** Task brief **
Range to repeat from the listing below: the line containing "I33L among target" down to the line containing "T50A beside target", both included. Copy it exactly, pictures excluded, and add nothing else.

** Provided material **

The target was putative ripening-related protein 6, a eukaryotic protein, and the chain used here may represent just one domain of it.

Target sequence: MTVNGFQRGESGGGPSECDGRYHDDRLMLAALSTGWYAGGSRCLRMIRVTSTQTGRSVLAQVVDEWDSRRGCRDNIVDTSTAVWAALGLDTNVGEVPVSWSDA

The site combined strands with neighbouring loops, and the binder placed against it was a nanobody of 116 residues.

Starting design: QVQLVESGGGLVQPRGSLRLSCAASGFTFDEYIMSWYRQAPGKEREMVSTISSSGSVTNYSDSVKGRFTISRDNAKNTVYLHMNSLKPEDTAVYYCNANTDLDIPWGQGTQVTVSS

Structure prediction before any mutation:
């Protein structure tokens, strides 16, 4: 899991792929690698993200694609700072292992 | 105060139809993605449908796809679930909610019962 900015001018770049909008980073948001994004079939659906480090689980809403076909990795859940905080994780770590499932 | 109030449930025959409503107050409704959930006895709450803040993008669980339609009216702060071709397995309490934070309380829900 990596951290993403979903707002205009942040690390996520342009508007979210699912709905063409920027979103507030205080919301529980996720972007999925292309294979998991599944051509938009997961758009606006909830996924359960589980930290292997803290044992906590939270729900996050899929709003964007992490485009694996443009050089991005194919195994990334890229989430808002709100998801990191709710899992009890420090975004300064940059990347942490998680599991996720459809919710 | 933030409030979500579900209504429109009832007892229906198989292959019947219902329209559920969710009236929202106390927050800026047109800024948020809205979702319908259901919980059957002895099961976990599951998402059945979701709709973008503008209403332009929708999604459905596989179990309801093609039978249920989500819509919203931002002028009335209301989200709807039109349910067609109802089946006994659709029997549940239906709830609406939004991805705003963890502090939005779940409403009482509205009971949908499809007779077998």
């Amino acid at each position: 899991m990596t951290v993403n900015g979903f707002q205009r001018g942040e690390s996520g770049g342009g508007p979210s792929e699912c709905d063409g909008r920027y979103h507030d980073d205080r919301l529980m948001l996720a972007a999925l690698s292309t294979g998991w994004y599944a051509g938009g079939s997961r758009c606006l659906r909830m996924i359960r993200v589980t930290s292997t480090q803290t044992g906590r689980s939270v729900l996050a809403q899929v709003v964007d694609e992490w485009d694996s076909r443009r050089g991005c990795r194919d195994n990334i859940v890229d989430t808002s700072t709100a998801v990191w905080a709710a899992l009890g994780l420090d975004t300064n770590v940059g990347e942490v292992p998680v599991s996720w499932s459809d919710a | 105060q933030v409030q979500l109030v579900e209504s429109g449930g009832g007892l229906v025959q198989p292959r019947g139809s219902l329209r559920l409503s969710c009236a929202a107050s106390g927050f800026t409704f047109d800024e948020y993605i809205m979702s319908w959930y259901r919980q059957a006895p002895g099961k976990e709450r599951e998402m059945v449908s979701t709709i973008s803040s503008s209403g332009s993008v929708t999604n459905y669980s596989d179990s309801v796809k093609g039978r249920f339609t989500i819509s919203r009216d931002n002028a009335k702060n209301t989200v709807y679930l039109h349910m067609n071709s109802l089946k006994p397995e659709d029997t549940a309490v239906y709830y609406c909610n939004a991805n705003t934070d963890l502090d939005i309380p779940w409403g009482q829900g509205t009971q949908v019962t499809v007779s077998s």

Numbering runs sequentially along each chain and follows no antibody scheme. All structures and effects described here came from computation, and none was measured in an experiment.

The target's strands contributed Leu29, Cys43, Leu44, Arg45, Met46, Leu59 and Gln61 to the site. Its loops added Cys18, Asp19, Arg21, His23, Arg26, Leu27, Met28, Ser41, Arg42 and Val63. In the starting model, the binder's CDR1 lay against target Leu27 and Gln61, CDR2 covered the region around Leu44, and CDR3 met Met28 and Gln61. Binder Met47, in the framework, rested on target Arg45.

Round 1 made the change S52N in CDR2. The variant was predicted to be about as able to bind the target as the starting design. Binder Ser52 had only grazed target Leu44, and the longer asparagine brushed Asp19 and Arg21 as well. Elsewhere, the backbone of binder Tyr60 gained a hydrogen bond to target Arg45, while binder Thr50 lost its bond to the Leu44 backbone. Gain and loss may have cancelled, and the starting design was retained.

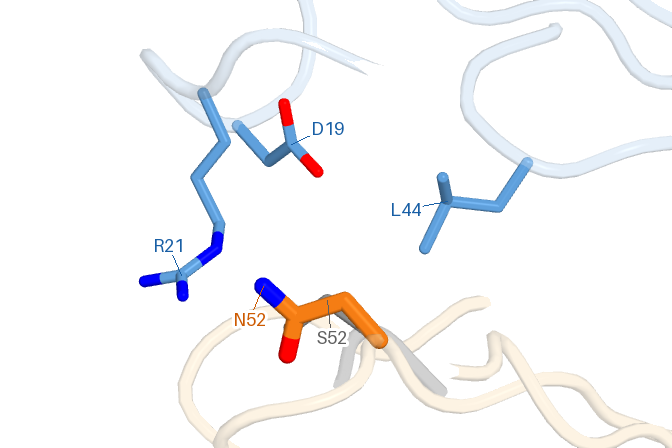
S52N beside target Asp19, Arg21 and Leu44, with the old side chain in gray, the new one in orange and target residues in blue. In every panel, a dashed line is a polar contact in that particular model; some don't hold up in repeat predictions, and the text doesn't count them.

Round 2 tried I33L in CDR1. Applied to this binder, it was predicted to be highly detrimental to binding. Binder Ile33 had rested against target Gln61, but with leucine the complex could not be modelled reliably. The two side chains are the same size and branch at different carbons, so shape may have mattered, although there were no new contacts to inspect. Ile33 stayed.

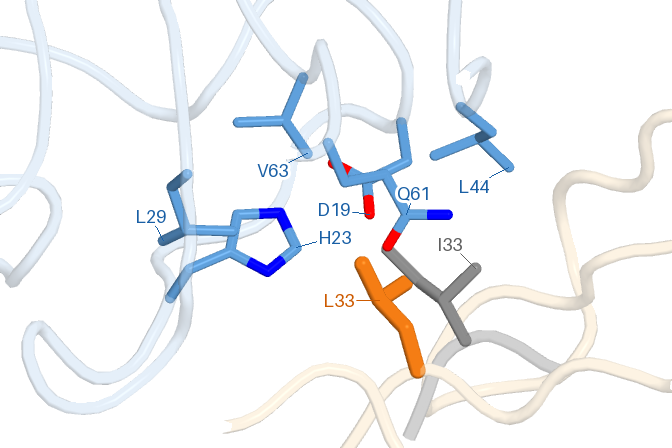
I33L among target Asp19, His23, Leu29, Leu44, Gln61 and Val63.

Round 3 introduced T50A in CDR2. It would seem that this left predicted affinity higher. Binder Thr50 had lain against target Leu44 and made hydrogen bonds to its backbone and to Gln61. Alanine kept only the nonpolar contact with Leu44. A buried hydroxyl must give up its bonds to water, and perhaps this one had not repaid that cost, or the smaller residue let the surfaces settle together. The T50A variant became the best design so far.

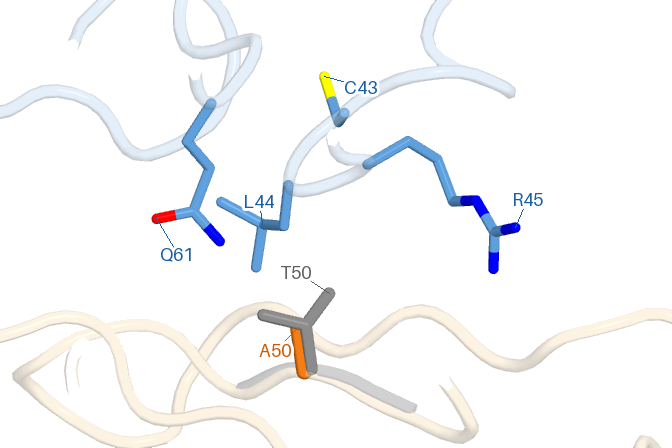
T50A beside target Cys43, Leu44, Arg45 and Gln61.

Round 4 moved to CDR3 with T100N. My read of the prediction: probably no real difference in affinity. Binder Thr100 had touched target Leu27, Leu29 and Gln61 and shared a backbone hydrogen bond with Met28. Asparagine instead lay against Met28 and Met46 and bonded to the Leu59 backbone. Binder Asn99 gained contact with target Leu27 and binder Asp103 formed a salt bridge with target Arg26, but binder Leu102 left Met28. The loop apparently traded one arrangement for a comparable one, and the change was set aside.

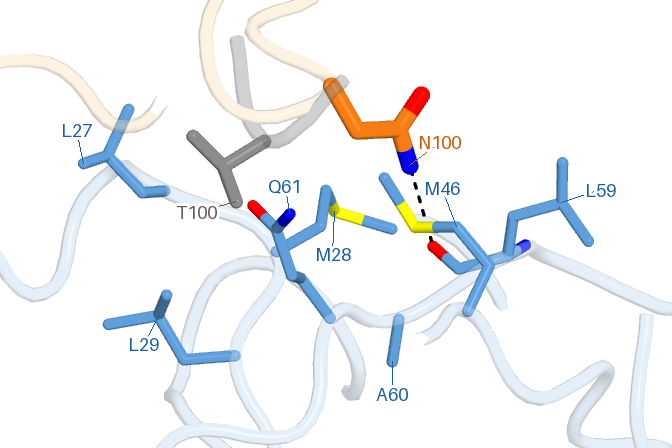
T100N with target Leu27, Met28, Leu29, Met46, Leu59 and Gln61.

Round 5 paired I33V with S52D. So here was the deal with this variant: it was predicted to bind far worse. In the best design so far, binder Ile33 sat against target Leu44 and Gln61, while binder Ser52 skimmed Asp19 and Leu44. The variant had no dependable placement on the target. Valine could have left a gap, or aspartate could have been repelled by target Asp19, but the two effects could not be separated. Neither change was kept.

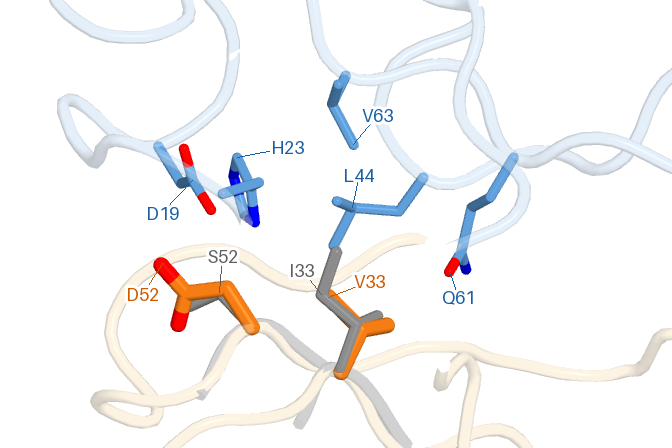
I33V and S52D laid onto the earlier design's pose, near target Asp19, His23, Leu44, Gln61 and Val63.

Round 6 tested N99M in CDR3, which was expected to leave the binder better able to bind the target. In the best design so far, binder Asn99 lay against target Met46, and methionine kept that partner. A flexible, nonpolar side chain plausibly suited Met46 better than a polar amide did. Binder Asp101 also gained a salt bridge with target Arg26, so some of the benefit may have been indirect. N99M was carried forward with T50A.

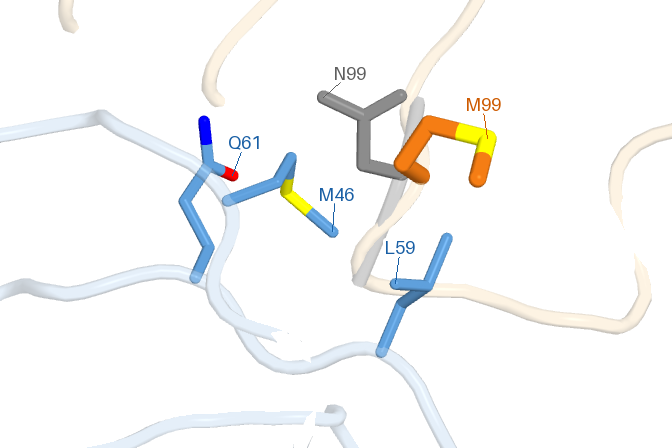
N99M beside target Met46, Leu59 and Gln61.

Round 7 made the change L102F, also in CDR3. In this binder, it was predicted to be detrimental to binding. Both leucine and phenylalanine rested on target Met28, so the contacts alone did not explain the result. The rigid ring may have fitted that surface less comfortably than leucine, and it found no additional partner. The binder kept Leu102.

** Task solution **
I33L among target Asp19, His23, Leu29, Leu44, Gln61 and Val63.

Round 3 introduced T50A in CDR2. It would seem that this left predicted affinity higher. Binder Thr50 had lain against target Leu44 and made hydrogen bonds to its backbone and to Gln61. Alanine kept only the nonpolar contact with Leu44. A buried hydroxyl must give up its bonds to water, and perhaps this one had not repaid that cost, or the smaller residue let the surfaces settle together. The T50A variant became the best design so far.

T50A beside target Cys43, Leu44, Arg45 and Gln61.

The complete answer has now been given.